WHAT YOU HAVE TO DO: Reproduce exactly, from the data that follows, the line with "The p.Asp17Ser edit", the line with "Mutant 3 carried", and every line that lies between them.

[Opening MATERIAL PROVIDED section]

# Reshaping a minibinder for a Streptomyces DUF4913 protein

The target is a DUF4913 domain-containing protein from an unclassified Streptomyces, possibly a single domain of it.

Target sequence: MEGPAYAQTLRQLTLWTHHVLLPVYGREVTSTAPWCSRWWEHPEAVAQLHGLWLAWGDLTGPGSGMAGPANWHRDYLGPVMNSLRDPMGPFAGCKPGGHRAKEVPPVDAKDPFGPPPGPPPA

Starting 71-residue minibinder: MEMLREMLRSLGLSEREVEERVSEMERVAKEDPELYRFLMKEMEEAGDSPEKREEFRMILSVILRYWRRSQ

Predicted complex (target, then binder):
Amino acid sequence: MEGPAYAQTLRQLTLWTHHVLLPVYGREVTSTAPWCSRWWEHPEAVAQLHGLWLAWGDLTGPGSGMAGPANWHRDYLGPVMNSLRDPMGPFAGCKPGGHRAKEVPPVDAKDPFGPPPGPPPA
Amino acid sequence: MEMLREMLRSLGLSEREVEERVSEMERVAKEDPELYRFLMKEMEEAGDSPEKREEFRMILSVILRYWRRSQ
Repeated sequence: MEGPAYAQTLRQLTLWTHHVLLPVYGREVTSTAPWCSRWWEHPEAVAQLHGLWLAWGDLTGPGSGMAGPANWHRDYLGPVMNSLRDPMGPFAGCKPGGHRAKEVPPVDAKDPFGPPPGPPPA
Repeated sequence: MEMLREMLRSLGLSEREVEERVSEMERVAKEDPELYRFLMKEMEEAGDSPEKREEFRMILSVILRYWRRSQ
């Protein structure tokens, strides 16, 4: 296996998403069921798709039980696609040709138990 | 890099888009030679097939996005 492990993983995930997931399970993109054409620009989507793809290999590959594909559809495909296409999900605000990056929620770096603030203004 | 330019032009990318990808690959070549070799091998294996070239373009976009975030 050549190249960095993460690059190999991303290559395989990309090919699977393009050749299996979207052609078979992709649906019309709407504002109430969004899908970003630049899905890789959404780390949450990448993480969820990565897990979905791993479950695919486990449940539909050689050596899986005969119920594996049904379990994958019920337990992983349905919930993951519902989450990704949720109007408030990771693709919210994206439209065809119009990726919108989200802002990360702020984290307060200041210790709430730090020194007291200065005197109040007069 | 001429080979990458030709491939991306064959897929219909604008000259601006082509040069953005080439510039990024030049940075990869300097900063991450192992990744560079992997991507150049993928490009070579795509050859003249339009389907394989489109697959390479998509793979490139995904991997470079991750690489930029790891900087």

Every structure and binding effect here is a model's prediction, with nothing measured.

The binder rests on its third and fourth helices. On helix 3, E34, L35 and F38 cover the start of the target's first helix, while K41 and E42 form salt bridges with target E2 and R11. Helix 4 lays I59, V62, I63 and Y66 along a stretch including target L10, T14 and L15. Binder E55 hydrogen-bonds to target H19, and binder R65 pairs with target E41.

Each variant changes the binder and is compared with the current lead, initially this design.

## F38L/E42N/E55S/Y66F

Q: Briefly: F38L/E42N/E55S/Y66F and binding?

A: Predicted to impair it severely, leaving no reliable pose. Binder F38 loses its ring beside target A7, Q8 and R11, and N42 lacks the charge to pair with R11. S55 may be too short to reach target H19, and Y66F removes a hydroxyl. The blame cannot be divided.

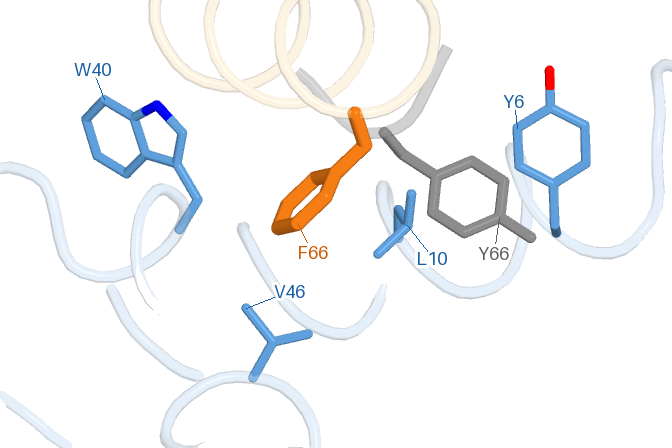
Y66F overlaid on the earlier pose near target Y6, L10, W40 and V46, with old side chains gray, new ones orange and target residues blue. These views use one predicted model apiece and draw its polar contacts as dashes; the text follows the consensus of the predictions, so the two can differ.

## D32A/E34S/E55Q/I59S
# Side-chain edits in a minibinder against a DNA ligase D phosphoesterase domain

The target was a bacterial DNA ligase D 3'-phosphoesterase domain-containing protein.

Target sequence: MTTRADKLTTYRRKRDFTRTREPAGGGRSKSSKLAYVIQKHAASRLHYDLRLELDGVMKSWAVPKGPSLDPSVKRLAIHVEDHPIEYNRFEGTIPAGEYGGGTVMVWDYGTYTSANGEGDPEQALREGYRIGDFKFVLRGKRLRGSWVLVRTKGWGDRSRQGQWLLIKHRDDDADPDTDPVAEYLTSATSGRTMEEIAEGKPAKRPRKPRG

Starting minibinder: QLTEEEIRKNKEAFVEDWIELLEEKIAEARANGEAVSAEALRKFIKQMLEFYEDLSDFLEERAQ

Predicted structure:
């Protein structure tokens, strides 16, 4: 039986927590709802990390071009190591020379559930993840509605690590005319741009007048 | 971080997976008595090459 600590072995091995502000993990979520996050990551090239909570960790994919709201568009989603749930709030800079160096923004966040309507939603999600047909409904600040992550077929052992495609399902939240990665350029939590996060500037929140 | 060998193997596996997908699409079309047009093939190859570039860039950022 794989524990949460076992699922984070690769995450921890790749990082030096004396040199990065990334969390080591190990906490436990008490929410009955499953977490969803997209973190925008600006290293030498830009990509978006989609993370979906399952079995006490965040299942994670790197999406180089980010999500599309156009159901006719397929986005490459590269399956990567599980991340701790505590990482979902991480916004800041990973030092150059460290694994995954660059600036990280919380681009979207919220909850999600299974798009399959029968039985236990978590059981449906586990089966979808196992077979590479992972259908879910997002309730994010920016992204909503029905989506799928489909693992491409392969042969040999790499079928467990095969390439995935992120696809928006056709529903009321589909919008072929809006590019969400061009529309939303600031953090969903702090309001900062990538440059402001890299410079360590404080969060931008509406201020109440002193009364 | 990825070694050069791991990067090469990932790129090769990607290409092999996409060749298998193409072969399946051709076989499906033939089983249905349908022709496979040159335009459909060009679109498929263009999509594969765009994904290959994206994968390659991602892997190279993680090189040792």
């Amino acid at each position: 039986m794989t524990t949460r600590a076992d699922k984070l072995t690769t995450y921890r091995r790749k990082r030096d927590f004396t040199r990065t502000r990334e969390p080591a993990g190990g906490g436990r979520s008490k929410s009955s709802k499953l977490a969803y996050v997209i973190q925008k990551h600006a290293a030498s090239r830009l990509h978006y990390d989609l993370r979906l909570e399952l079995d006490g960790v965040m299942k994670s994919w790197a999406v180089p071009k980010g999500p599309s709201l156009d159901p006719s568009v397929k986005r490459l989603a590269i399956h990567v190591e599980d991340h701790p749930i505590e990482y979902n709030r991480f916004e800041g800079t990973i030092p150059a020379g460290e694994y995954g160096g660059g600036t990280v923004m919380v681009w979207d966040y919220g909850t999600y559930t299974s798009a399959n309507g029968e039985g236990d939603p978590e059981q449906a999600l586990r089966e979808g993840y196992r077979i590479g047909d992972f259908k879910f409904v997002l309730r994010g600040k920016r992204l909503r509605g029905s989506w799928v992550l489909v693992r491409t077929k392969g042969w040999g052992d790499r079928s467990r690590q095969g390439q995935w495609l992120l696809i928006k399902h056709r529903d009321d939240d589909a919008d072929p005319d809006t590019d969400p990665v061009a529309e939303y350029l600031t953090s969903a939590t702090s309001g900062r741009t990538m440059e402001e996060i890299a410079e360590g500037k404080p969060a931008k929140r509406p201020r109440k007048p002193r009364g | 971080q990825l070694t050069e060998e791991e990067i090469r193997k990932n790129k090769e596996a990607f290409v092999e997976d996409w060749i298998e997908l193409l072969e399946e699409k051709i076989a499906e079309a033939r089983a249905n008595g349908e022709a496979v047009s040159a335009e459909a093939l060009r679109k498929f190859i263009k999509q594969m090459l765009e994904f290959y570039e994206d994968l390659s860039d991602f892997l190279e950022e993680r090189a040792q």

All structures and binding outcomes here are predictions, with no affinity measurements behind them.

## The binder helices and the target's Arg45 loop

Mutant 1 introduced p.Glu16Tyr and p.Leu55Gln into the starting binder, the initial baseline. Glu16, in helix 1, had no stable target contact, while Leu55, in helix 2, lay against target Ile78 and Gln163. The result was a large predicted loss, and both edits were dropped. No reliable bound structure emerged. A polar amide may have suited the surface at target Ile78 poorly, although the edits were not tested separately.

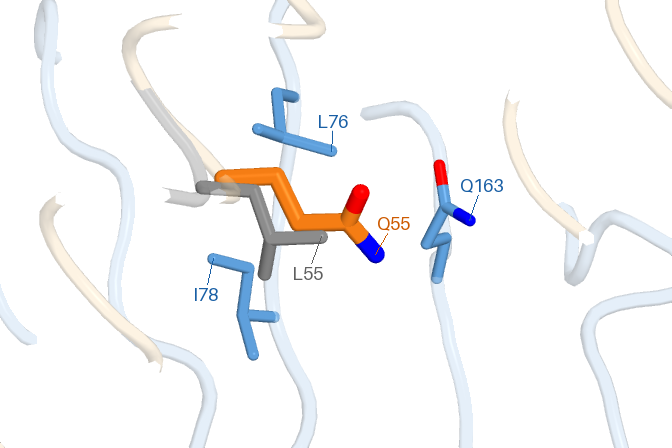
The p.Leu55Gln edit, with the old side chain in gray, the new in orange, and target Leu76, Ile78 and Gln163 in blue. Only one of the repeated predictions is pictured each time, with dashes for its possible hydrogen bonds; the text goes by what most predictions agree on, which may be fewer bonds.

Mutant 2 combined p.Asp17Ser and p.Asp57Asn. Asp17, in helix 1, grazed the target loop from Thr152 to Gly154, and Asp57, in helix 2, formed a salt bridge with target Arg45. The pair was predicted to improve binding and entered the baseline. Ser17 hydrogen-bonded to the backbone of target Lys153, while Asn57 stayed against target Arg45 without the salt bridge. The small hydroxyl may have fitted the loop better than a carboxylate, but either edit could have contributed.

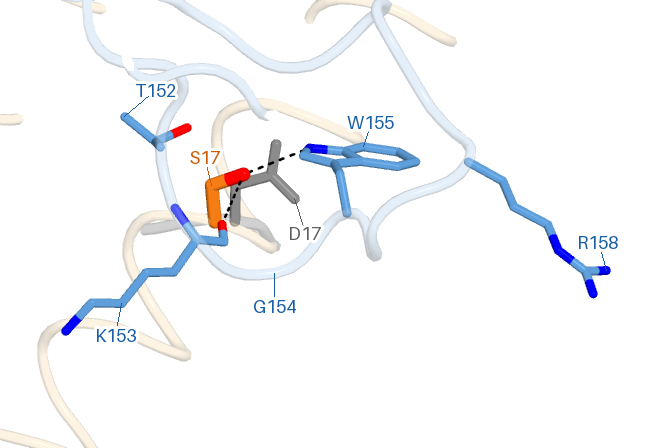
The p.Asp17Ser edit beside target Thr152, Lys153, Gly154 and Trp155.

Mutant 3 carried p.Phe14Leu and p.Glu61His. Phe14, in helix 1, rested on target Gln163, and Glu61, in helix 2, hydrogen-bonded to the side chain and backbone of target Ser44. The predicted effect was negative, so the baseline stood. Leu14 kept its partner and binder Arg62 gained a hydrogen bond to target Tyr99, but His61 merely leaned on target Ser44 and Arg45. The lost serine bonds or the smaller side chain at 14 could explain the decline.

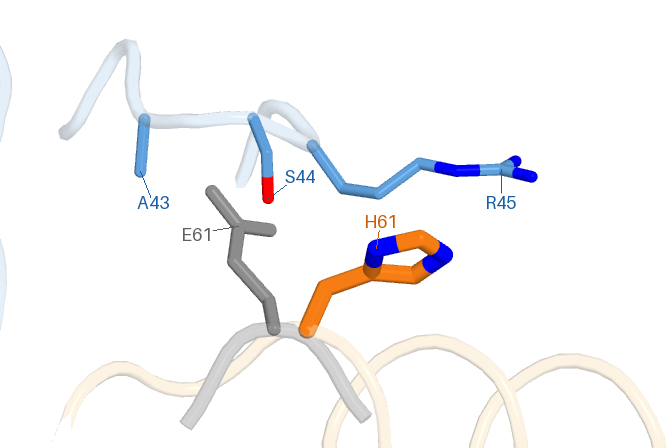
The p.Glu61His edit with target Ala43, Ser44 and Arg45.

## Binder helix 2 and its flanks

[Closing MATERIAL PROVIDED section]

ANSWER BOX:
The p.Asp17Ser edit beside target Thr152, Lys153, Gly154 and Trp155.

Mutant 3 carried p.Phe14Leu and p.Glu61His. Phe14, in helix 1, rested on target Gln163, and Glu61, in helix 2, hydrogen-bonded to the side chain and backbone of target Ser44. The predicted effect was negative, so the baseline stood. Leu14 kept its partner and binder Arg62 gained a hydrogen bond to target Tyr99, but His61 merely leaned on target Ser44 and Arg45. The lost serine bonds or the smaller side chain at 14 could explain the decline.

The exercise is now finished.